One of the efforts to speed up nuclear production is the construction of small nuclear reactors (SMRs).
The first company to deploy an SMR in North America is Ontario Power Generation (OPG).
Panellist Tracy Leung, OPG’s director of projects for nuclear growth, said reactors with outputs of only 10- to 300 megawatts are cost-competitive with other fuel sources.
She told delegates an SMR can be built in two thirds the time it takes to build a 1,000 megawatt nuclear reactor and factory-to-site shipping is less expensive because of the smaller components and a simpler design with fewer parts.
This summer OPG announced plans to build three additional 300-megawatt SMRs, bringing the total power to 1,200 megawatts, enough to power 1.2 million homes, she said.
Repeatable construction will drop the cost per unit and design lessons can be shared with other nuclear operators to help advance nuclear power’s role overall, she added.
Leung told delegates SMR technology can be used to support other green initiatives such as hydrogen and to help the mining industry decarbonize its heat source.
The public still needs to be educated on the merits of nuclear energy and how it has changed over the course of decades, however, she said.
Jeffrey Griffin, vice-president of science and technology with Canadian Nuclear Laboratories (CNL), said meeting clean energy goals can’t come from the grid alone.
There is a lot of opportunity for micro modular reactors and SMRs to support off-grid needs such as remote communities and industry.
To help improve new generation small reactors, CNL offers demonstration tests, he said.

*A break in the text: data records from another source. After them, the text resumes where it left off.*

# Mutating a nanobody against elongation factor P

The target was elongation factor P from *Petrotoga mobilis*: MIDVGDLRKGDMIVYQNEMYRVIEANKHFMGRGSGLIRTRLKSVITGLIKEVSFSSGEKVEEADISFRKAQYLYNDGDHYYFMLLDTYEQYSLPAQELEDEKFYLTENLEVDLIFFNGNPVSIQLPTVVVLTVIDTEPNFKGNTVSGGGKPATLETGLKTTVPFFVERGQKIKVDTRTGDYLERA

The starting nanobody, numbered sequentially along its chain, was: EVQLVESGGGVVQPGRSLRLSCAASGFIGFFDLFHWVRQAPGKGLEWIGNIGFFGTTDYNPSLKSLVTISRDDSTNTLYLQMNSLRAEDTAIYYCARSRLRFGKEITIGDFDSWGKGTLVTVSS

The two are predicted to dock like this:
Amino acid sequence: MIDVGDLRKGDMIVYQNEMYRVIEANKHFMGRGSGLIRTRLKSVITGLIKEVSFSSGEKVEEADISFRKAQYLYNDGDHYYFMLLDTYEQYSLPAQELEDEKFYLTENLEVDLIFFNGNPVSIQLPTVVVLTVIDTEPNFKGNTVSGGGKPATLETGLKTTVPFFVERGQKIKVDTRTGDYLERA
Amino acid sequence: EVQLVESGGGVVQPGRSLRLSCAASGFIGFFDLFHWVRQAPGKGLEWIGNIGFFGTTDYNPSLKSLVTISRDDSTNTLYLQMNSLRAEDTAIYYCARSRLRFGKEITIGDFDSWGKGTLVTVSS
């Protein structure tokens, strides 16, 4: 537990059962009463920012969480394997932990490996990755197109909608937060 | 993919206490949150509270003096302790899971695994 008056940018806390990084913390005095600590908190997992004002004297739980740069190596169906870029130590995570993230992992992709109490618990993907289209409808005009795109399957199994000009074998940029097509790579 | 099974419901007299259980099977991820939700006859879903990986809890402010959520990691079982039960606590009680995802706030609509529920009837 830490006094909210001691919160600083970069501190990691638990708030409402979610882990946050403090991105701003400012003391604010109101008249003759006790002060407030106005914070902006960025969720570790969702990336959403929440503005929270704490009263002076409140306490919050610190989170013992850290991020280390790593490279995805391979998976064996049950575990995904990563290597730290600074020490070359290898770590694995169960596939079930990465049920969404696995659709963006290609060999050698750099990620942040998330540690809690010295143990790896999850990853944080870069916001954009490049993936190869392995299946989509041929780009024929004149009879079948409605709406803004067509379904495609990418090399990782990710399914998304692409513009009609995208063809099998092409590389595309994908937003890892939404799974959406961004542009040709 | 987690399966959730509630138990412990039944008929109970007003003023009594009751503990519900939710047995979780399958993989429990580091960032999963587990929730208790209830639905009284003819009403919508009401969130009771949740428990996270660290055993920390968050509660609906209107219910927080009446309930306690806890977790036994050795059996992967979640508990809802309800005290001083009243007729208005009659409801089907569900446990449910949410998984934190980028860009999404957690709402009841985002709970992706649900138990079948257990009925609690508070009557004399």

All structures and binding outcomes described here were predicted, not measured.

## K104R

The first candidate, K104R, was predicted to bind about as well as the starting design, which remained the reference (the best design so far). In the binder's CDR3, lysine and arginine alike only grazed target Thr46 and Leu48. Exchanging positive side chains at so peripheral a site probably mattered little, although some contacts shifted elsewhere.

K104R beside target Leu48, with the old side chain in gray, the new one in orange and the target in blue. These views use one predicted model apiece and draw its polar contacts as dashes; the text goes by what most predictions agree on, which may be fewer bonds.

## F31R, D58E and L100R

Artificial intelligence will play an important role in the development of nuclear technology.
Currently at Bruce Power refurbishment projects information on the work is stored in a database and then analyzed by humans to learn how to improve on processes, Johnsen said.
“Rather than pay 10 engineering students to look at a data base, let’s utilize these students to do the strategy and analysis from the information so AI can be very beneficial there.”
Another AI benefit can be through video imaging technology that monitors plants in real time to get to the root of any issues or problems, Johnsen told the seminar.
Leung added AI can gather digitized information about a specific project such as potential risks and mitigation strategies, “in a matter of minutes.”
Stephanie Smith, senior vice-president of engineering with AtkinsRealis, formerly SNC-Lavalin, told delegates, while nuclear plays a major role in meeting net-zero targets, she said the buildouts need to be done quickly and safely.
“What keeps me awake at night is the fact there is so much work and opportunity in this industry. I’m concerned we are not going to be able to resource it from a human capital perspective.”
Panel moderator Paul Acchione, of the OSPE Energy Task Force, said a study by the OSPE indicates nuclear cuts carbon emissions 1.7 times more than hydroelectricity, 2.6 times more than wind and six times more than solar.